Going on with the tour, you can immerse yourself in the narrow alleys coloured by fuchsia and red bougainvilleas. Then you can visit the oldest Jewish ritual bath in Europe,  situated just under the residence-hotel “La Giudecca“. It’s the mikveh of Casa Bianca, accessible thanks to a long staircase carved in the rock. The aim of the brief guided visit is letting you know the fascinating history of the site and discovering important information about the ancient Jewish culture.

Sicily is also famous for the so called pupi, colourful puppets dressed as knights with brilliant armors. You can also decide to visit the museus dedicated to them and discover more about this Italian southern tradition carried on by the Vaccaro family. Inseide the museum, you can see the studio where paperback cutouts are mixed with coloured tubes and paintbrushes under the watchful eye of wizards, witches and other fantasy creatures.
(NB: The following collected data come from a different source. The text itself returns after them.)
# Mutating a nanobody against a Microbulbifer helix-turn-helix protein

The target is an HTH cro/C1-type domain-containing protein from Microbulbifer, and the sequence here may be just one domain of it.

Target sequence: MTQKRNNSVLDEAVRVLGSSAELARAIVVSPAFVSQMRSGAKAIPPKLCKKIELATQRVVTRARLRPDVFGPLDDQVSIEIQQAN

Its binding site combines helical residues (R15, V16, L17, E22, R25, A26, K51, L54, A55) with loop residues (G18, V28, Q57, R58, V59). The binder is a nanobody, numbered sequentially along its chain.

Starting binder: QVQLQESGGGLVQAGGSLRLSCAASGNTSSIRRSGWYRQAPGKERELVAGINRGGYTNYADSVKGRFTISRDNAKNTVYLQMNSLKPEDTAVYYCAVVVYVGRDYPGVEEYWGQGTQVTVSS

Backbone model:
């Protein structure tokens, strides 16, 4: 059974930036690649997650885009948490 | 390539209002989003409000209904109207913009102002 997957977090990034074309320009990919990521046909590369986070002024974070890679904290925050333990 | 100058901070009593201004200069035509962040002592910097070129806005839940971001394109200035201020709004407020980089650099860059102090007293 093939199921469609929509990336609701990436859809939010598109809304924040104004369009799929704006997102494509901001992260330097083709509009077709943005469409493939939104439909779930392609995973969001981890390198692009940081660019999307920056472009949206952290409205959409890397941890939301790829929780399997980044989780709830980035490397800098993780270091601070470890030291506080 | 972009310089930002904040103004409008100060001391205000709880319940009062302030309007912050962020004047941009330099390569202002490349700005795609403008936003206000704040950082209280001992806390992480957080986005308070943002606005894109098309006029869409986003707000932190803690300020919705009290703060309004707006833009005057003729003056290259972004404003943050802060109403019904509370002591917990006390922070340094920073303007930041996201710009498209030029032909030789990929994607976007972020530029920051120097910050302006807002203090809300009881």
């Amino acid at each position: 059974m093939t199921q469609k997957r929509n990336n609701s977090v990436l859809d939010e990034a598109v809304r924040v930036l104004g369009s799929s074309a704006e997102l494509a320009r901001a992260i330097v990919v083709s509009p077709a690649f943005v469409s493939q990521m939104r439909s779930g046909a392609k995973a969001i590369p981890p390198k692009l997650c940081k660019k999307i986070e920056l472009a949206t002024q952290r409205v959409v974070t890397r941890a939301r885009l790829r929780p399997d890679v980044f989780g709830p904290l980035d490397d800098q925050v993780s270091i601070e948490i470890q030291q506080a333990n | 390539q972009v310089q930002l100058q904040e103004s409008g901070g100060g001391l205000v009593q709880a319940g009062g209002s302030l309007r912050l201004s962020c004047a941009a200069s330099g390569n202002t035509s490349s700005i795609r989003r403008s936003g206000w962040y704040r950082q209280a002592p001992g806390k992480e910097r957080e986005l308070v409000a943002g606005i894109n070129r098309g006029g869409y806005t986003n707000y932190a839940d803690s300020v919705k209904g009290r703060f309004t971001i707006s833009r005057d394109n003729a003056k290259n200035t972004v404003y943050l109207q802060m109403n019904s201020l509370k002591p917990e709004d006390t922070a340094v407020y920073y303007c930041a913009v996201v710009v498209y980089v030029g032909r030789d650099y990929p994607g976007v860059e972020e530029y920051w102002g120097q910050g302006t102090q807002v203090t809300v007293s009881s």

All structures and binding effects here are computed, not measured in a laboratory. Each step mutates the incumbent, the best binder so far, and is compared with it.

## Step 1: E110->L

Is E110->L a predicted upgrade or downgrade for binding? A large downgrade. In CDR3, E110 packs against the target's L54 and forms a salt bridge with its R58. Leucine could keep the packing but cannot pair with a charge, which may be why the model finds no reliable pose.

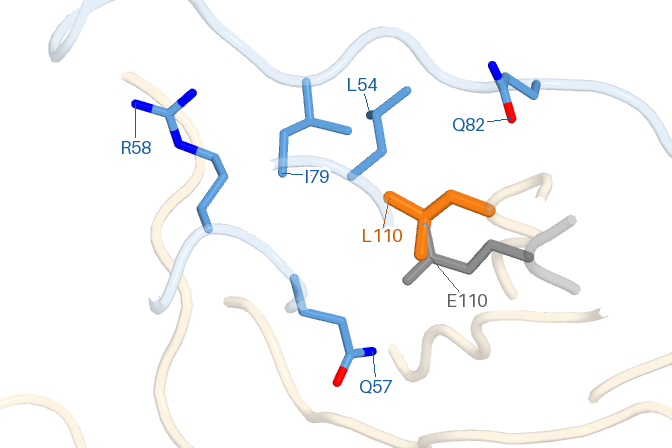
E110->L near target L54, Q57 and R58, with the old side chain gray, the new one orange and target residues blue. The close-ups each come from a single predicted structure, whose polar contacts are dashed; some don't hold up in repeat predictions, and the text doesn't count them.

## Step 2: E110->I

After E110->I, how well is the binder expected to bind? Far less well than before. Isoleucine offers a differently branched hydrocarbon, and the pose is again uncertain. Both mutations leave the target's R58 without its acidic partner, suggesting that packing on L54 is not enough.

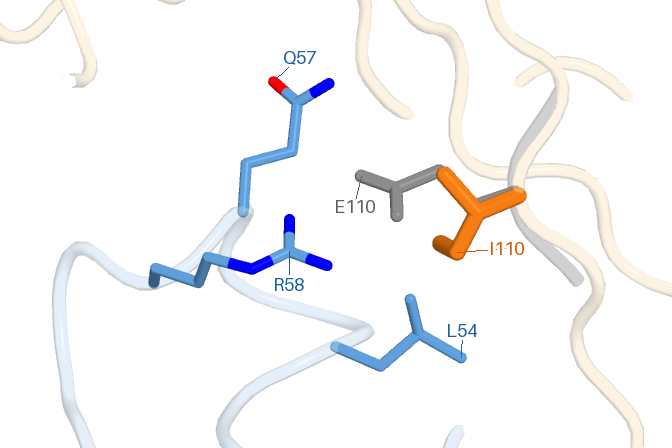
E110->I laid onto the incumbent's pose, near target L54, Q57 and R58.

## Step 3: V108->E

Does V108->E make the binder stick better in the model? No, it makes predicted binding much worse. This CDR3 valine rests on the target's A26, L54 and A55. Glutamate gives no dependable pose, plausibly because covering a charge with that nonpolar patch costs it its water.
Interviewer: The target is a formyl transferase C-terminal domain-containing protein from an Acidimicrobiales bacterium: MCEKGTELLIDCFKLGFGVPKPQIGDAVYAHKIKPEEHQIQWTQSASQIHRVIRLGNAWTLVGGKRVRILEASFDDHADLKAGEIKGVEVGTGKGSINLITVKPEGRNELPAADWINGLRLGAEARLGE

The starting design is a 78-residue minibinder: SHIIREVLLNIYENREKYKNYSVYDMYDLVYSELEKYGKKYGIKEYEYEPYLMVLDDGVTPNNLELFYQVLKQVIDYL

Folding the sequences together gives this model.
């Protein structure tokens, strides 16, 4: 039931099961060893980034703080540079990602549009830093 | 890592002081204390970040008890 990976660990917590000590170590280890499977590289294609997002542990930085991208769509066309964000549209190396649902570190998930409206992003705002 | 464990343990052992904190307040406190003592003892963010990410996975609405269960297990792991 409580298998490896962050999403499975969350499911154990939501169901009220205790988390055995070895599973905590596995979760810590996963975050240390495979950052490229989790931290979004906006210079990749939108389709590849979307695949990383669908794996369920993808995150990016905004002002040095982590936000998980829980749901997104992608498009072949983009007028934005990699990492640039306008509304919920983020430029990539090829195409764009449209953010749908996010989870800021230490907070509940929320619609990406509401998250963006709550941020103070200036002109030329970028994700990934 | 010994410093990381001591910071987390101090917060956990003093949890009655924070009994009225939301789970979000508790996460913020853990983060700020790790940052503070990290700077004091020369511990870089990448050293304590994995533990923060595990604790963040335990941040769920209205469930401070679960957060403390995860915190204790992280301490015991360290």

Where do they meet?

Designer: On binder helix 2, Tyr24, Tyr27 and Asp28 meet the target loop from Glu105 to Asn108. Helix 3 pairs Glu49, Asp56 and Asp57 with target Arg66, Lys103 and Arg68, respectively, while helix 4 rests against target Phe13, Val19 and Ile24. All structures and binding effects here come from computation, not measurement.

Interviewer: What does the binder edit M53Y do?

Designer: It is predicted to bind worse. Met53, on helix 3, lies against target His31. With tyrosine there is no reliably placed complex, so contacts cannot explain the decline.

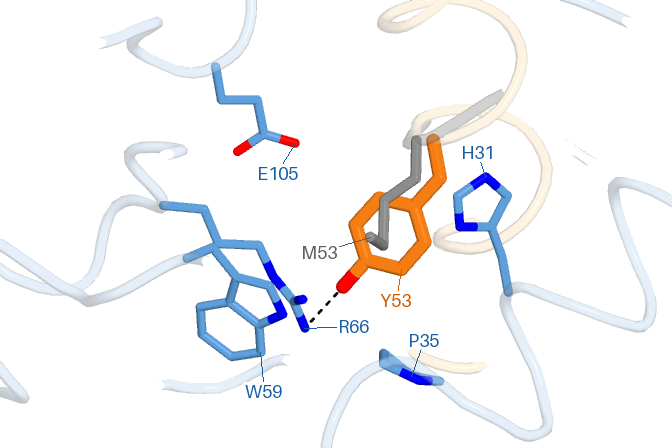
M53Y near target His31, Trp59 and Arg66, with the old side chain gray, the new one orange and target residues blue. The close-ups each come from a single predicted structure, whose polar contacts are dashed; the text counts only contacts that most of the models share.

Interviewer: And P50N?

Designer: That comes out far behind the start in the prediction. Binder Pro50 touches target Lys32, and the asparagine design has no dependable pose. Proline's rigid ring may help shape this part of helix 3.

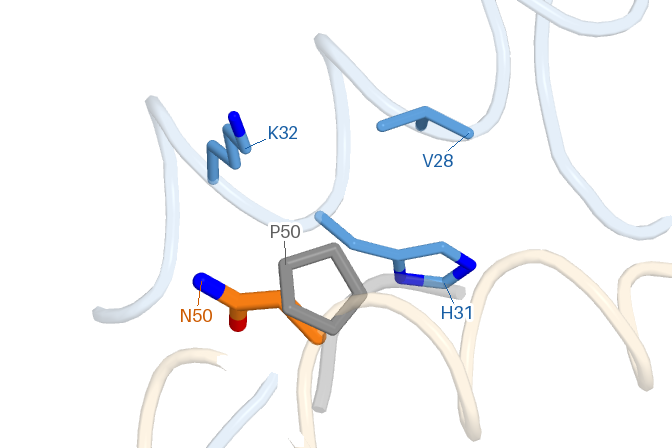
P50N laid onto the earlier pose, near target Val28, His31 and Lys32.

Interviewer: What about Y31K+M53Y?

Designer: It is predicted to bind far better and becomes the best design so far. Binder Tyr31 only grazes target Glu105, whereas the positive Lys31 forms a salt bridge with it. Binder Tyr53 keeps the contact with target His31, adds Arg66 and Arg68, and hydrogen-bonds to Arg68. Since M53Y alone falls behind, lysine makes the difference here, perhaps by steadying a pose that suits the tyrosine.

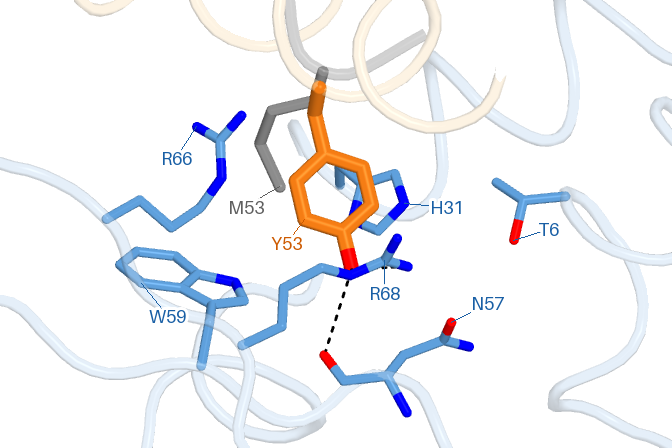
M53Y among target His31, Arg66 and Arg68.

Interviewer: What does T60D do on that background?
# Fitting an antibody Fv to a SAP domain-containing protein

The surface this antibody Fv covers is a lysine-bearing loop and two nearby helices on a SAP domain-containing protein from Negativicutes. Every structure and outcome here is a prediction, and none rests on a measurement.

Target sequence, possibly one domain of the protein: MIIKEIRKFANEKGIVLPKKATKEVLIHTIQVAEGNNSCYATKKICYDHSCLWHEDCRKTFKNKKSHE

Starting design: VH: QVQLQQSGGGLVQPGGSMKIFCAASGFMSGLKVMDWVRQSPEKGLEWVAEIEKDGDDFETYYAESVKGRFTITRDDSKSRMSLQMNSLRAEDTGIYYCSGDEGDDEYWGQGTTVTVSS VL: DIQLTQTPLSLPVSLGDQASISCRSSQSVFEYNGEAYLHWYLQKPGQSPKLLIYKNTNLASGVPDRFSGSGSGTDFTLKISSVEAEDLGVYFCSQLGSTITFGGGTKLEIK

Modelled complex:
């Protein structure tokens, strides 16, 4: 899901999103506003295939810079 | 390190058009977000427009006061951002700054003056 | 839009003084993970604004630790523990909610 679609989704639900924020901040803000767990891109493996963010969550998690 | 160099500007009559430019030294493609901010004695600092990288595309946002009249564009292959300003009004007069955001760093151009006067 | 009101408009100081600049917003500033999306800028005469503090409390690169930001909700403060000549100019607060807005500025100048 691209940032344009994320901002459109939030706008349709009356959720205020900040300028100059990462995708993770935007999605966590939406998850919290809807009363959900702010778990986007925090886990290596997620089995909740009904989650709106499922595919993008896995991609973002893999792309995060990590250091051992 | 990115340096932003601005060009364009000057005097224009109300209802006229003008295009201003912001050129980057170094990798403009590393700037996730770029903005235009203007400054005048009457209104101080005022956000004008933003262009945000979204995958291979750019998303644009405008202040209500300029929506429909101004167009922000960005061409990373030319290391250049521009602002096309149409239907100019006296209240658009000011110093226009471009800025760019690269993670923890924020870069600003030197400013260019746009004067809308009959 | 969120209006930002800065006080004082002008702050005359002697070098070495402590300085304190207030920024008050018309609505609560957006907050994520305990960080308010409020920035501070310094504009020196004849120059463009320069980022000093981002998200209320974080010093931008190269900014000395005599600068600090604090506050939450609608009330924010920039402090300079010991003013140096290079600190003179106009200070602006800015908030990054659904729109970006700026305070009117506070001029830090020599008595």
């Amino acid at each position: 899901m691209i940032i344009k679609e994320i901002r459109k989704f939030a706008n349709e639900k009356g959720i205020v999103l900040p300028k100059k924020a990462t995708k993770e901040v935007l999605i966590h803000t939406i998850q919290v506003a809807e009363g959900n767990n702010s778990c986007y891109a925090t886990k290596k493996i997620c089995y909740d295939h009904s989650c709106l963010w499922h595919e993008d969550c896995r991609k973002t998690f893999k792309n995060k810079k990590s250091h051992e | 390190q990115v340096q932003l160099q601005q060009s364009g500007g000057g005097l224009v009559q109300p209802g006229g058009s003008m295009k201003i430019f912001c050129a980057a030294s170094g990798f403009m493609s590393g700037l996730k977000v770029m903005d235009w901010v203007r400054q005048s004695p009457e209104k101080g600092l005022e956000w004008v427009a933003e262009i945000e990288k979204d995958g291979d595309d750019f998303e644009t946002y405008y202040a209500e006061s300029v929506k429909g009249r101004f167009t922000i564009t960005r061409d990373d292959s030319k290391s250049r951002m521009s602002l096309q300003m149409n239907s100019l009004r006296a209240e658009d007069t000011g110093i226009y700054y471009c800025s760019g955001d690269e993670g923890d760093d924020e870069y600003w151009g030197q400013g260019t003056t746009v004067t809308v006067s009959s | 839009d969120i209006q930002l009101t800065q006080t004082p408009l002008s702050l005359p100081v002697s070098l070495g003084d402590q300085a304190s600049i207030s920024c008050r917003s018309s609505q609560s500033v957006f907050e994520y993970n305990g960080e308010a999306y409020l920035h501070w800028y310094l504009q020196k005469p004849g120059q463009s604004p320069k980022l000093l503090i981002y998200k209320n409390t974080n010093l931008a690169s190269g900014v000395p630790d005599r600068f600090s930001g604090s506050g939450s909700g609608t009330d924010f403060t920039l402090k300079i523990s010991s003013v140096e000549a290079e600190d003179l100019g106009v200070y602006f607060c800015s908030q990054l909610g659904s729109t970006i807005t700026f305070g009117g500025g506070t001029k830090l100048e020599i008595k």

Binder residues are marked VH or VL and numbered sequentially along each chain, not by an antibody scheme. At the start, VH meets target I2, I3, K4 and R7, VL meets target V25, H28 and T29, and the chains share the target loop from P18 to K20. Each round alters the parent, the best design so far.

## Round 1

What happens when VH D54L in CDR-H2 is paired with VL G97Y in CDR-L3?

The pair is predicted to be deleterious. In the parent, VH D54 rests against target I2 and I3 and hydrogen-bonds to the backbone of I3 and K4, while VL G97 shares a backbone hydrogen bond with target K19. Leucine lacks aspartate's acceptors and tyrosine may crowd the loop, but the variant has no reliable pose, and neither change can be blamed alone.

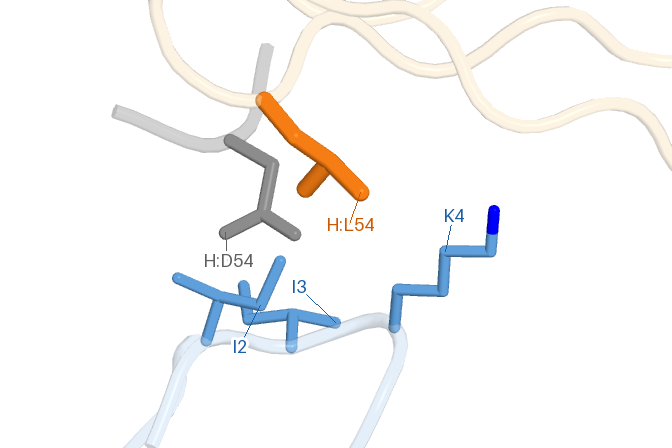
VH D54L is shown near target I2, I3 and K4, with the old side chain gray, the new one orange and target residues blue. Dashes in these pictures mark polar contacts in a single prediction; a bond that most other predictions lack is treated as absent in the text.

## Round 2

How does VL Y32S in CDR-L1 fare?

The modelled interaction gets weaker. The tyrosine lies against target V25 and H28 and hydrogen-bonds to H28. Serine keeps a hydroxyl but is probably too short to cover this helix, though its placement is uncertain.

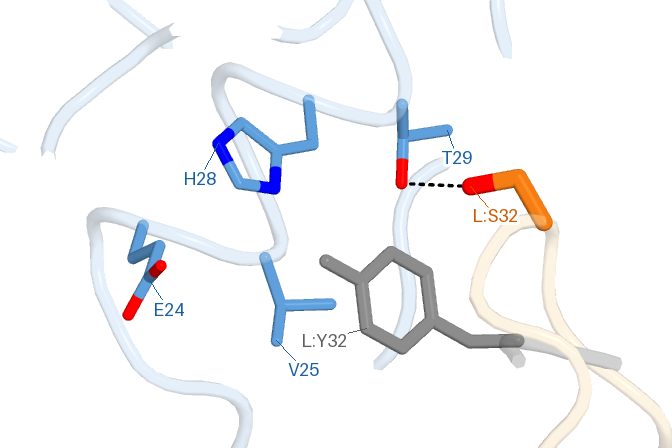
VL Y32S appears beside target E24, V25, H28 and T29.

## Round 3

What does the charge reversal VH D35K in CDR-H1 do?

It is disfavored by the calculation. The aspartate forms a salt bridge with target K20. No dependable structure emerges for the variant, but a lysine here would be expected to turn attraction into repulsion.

Turning to other rich of history alleys, you’ll arrive in piazza di Santa Lucia (Saint Lucy’s square) where the spectacular Cathedral (Duomo) rises in all its splendor with its magnificent Baroque façade. But there’s more: an attentive eye can catch some important details when entering the building: some giant columns support the roof, while rich Baroque fitments decorate the chapels. The Cathedral of Syracuse (Duomo di Santa Lucia), in fact, has an ancient story which once again sinks its roots in the Greek past of the Island: the columns belong to the Temple of Athena (5th century B. C.). Christians incorporated them in Saint Lucy’s sanctuary, creating a case of historical, archaeological and devotional stratification.

In the same square, art lovers will also find the little church of Santa Lucia alla Badia, where there’s preserved and displayed the magnificent Caravaggio‘s painting “Burial of St. Lucy”.

Like marmaids, the blue waters of the Syracusan sea need attention and it’s good to listen to their call, walking along the many alleys and eating cannoli or a arancini. Streets are now full of restaurants and pubs and it is possible to notice the reflections of a water mirror in a payrus forest. I’m talking about the Fountain of Arethusa, whose name come from the nymph who took shelter in Syracuse. Arethusa asked to be transformed in fountain but Alpheus, who had fallen in love with her, chased the nymph until Zeus, moved by compassion, diverted Alpheus’ river to Syracuse, meeting the Arethusa’s water again.

The Castello Maniace overlooks the sea. It’s a masterpiece of military architecture wanted by the Holy Roman Emperor Federick II, known also as Stupor Mundi, between 1232 and 1240. Its high steeples in the rooms meet the strong defensive wall. Finally, the Bellomo Palace Regional Gallery preserves and displays sculptures and artworks from destroyed convents of Syracuse and other places. It’s a little museum, divided into rooms situated both on the ground floor and the first one. From there it’s possible to overlook one of the two courtyards, the so called Palm Court, whose walls are full of massive marmoreal coat of arms.

The tour of Ortigia doesn’t end here: its narrow alleys are full of details and stories of a distant past, smells and colours, mixed with the traditions and smiles of the inhabitants who will always have a place in the visitors’ hearts.